▸ **Task to complete**
Take the data below and filter it for lines containing the word "turn"; show each line found.

[Opening Extracted data section]

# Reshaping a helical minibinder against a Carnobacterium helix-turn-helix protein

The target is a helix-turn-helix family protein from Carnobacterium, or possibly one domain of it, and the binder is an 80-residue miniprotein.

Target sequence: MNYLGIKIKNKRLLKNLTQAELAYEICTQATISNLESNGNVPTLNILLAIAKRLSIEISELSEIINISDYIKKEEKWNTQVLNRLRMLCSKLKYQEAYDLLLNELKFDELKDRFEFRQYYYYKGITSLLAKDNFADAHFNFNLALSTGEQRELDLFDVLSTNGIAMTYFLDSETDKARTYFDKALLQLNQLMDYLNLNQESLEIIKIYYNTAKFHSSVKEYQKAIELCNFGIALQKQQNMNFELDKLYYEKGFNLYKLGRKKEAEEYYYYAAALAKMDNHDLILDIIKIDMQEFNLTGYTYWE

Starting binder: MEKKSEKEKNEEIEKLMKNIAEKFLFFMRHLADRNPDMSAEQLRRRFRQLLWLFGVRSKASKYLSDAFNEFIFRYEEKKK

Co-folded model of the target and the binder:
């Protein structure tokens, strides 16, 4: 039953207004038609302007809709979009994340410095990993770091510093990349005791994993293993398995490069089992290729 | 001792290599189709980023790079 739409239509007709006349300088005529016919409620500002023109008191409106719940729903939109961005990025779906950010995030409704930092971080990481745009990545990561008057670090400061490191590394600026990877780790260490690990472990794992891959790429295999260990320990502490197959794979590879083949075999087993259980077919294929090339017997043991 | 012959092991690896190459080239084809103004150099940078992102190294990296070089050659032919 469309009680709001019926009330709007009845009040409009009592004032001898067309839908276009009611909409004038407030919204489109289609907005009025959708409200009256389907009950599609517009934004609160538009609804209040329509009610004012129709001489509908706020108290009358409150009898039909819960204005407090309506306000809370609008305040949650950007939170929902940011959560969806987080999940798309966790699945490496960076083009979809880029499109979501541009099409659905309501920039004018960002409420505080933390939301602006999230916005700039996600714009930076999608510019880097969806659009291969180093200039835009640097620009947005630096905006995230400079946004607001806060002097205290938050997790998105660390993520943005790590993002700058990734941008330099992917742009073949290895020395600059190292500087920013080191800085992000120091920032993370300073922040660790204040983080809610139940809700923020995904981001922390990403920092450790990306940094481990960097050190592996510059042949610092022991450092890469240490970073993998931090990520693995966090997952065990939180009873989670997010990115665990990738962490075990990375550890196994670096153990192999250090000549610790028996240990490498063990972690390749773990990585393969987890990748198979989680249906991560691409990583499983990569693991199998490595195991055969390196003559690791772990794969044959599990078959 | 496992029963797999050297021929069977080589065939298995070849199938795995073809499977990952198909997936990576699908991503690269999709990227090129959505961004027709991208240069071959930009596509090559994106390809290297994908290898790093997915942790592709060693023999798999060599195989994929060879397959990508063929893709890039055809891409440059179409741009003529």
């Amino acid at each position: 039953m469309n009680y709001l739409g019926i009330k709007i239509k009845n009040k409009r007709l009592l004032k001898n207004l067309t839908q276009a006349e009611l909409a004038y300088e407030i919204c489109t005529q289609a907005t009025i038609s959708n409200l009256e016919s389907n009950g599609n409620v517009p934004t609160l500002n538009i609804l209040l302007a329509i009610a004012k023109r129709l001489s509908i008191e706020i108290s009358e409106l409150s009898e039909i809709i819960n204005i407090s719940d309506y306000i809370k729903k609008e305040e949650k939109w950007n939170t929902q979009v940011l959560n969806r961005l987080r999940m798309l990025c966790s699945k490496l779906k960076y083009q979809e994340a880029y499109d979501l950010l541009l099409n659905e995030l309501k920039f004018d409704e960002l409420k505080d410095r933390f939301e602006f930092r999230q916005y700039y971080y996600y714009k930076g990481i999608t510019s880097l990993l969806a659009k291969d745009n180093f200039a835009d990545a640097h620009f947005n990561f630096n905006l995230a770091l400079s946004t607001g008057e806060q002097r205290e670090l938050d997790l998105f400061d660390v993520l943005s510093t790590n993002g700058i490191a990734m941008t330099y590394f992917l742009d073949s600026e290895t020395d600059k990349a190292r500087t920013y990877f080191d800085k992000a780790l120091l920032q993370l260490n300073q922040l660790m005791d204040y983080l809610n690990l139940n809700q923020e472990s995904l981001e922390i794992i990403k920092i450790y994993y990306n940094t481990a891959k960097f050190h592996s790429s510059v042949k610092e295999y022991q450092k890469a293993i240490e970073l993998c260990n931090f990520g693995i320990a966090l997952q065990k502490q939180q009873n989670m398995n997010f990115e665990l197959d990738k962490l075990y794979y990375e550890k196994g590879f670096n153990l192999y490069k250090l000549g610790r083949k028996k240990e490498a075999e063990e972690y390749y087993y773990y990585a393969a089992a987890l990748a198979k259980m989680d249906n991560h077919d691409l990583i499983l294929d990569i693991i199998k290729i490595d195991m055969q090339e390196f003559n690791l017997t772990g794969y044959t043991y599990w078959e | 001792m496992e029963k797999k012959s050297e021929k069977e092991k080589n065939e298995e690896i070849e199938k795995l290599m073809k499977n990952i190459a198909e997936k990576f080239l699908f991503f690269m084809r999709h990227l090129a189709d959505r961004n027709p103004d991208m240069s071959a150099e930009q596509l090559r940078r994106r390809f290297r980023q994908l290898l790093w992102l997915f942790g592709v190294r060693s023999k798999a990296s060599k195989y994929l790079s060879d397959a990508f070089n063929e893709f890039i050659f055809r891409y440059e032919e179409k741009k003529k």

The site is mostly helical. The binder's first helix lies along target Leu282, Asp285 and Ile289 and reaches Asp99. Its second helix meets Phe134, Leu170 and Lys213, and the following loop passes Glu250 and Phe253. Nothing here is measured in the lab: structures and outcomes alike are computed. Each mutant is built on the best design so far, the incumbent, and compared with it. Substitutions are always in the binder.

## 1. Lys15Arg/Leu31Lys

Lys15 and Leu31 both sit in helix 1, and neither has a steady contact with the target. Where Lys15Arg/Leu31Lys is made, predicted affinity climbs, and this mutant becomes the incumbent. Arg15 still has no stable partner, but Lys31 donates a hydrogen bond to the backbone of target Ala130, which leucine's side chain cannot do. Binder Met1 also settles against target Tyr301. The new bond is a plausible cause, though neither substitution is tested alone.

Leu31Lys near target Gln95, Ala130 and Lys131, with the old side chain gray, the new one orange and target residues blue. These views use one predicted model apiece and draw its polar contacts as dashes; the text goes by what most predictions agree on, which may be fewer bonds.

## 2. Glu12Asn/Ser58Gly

[Closing Extracted data section]
[Opening Extracted data section]

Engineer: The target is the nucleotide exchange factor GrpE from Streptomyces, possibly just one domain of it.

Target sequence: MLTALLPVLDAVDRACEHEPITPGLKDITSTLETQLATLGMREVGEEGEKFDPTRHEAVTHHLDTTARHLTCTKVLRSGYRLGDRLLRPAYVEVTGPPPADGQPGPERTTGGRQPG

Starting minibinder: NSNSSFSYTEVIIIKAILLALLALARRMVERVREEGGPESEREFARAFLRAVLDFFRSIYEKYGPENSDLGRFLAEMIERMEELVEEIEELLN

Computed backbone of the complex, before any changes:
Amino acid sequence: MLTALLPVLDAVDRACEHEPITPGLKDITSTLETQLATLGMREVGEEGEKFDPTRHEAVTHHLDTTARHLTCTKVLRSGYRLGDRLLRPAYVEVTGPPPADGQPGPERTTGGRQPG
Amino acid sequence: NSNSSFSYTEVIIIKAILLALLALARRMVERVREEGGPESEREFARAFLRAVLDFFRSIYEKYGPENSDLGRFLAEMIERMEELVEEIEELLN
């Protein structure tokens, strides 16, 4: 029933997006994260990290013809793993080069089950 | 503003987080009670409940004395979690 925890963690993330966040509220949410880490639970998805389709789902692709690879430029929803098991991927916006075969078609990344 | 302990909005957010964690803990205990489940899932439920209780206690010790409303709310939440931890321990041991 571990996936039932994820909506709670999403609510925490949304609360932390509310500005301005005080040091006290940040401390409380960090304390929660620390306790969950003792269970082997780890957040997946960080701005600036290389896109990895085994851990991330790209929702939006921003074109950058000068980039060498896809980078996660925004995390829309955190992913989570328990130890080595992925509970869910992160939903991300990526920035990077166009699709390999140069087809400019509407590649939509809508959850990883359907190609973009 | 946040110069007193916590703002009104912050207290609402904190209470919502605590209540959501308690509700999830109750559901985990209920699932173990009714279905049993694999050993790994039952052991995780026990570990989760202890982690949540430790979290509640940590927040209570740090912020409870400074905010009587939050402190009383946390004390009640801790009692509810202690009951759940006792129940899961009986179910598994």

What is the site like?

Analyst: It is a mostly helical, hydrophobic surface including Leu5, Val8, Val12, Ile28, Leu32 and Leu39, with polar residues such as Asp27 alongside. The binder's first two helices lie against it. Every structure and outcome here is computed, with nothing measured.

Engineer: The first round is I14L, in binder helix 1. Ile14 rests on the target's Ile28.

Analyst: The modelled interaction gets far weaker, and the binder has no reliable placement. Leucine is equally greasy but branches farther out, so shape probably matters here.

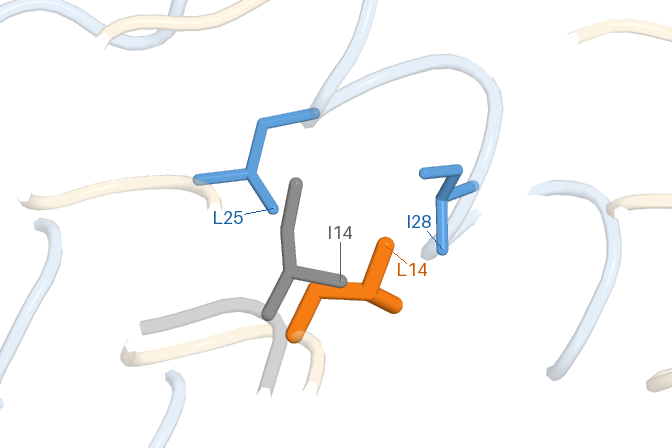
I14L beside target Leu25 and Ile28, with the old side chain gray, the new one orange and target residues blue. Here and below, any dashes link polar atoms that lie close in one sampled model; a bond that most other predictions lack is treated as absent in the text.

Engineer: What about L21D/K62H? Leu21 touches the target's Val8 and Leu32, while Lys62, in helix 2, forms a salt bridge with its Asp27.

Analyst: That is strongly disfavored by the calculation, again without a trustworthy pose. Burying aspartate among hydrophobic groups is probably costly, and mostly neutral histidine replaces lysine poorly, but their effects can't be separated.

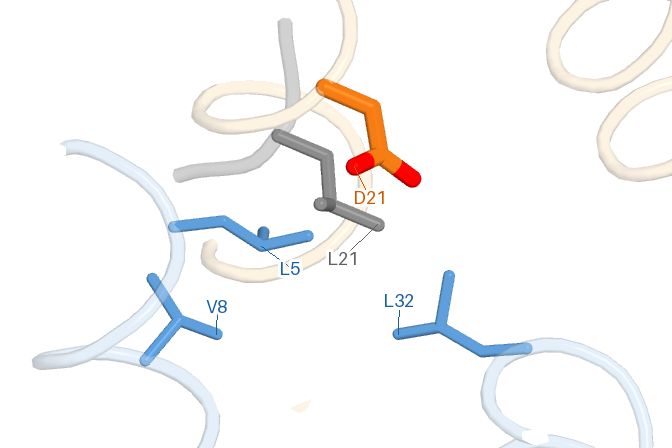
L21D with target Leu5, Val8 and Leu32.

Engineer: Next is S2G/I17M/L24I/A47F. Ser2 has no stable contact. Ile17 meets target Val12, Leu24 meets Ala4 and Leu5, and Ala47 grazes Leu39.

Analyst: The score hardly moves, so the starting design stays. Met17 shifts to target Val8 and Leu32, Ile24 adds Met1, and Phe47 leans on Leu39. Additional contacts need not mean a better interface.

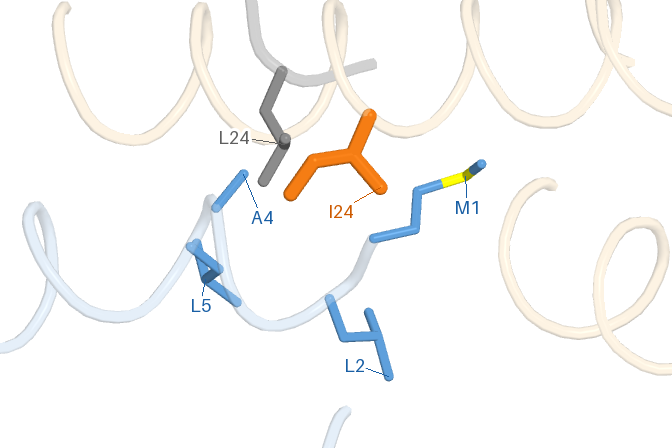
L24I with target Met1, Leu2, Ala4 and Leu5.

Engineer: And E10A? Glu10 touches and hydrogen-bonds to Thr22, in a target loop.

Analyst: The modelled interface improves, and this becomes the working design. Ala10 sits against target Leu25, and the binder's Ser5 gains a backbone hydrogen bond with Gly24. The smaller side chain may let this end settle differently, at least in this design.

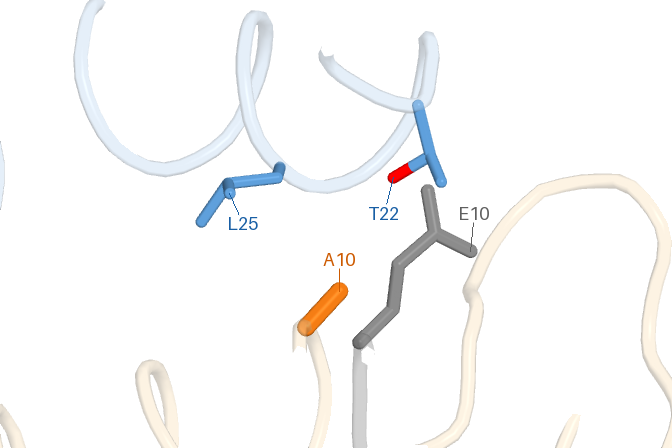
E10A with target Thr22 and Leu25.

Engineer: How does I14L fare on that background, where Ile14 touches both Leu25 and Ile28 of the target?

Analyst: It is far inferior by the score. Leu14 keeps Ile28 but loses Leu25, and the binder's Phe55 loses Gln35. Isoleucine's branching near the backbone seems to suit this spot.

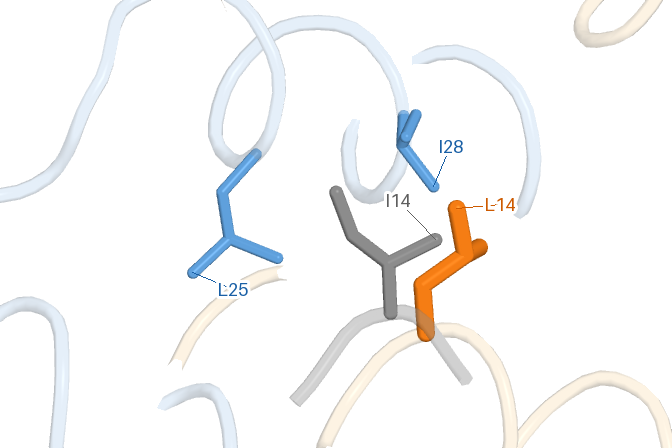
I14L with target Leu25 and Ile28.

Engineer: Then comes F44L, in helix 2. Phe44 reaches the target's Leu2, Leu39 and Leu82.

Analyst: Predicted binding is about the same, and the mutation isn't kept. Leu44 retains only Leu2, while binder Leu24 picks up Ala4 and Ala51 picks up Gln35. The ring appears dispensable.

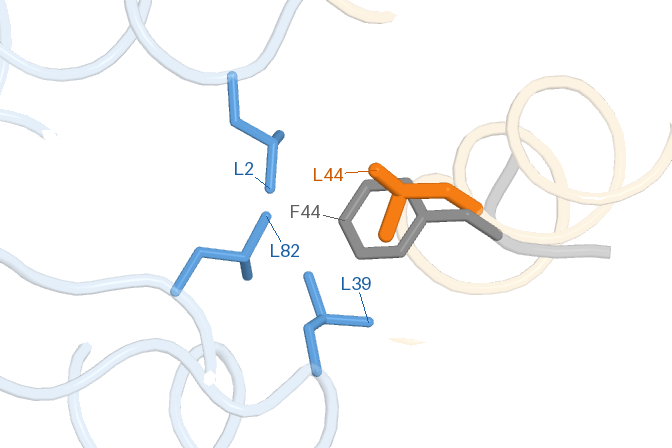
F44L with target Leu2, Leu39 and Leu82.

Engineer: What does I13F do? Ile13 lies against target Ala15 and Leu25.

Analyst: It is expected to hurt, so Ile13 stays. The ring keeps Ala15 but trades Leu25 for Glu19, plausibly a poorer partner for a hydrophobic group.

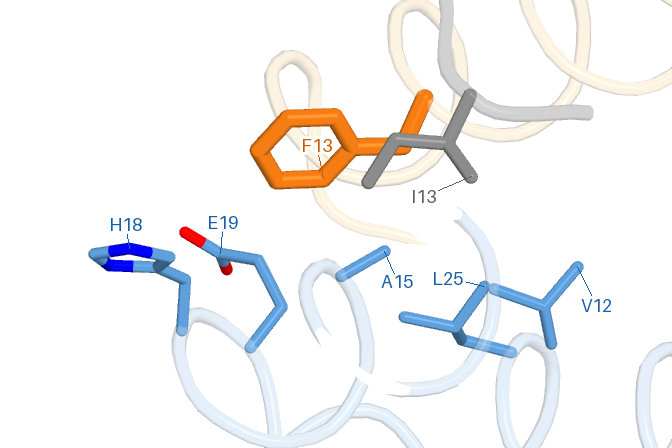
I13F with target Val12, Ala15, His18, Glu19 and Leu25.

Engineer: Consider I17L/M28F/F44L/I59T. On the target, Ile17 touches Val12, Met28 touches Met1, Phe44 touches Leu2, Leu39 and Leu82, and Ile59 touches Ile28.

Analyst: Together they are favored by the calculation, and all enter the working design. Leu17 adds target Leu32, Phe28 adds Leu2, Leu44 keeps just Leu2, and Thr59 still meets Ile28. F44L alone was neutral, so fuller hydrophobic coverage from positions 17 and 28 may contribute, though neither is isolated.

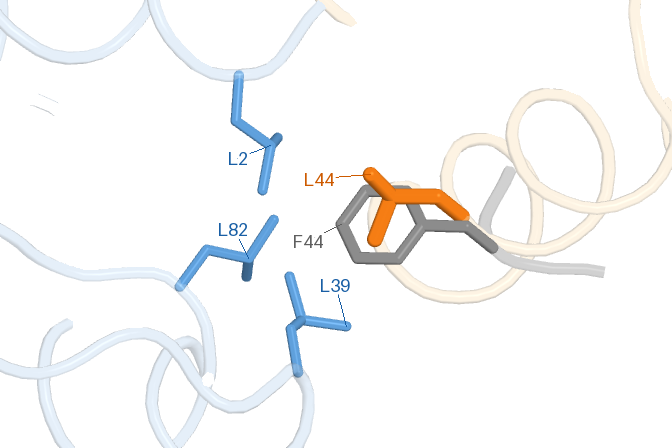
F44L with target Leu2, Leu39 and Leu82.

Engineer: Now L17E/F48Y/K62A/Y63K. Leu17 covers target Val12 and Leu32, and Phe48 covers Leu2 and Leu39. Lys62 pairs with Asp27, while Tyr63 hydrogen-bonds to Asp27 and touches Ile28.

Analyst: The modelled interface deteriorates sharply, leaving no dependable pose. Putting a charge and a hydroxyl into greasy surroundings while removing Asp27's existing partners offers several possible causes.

[Closing Extracted data section]

▸ **Output**
# Reshaping a helical minibinder against a Carnobacterium helix-turn-helix protein
The target is a helix-turn-helix family protein from Carnobacterium, or possibly one domain of it, and the binder is an 80-residue miniprotein.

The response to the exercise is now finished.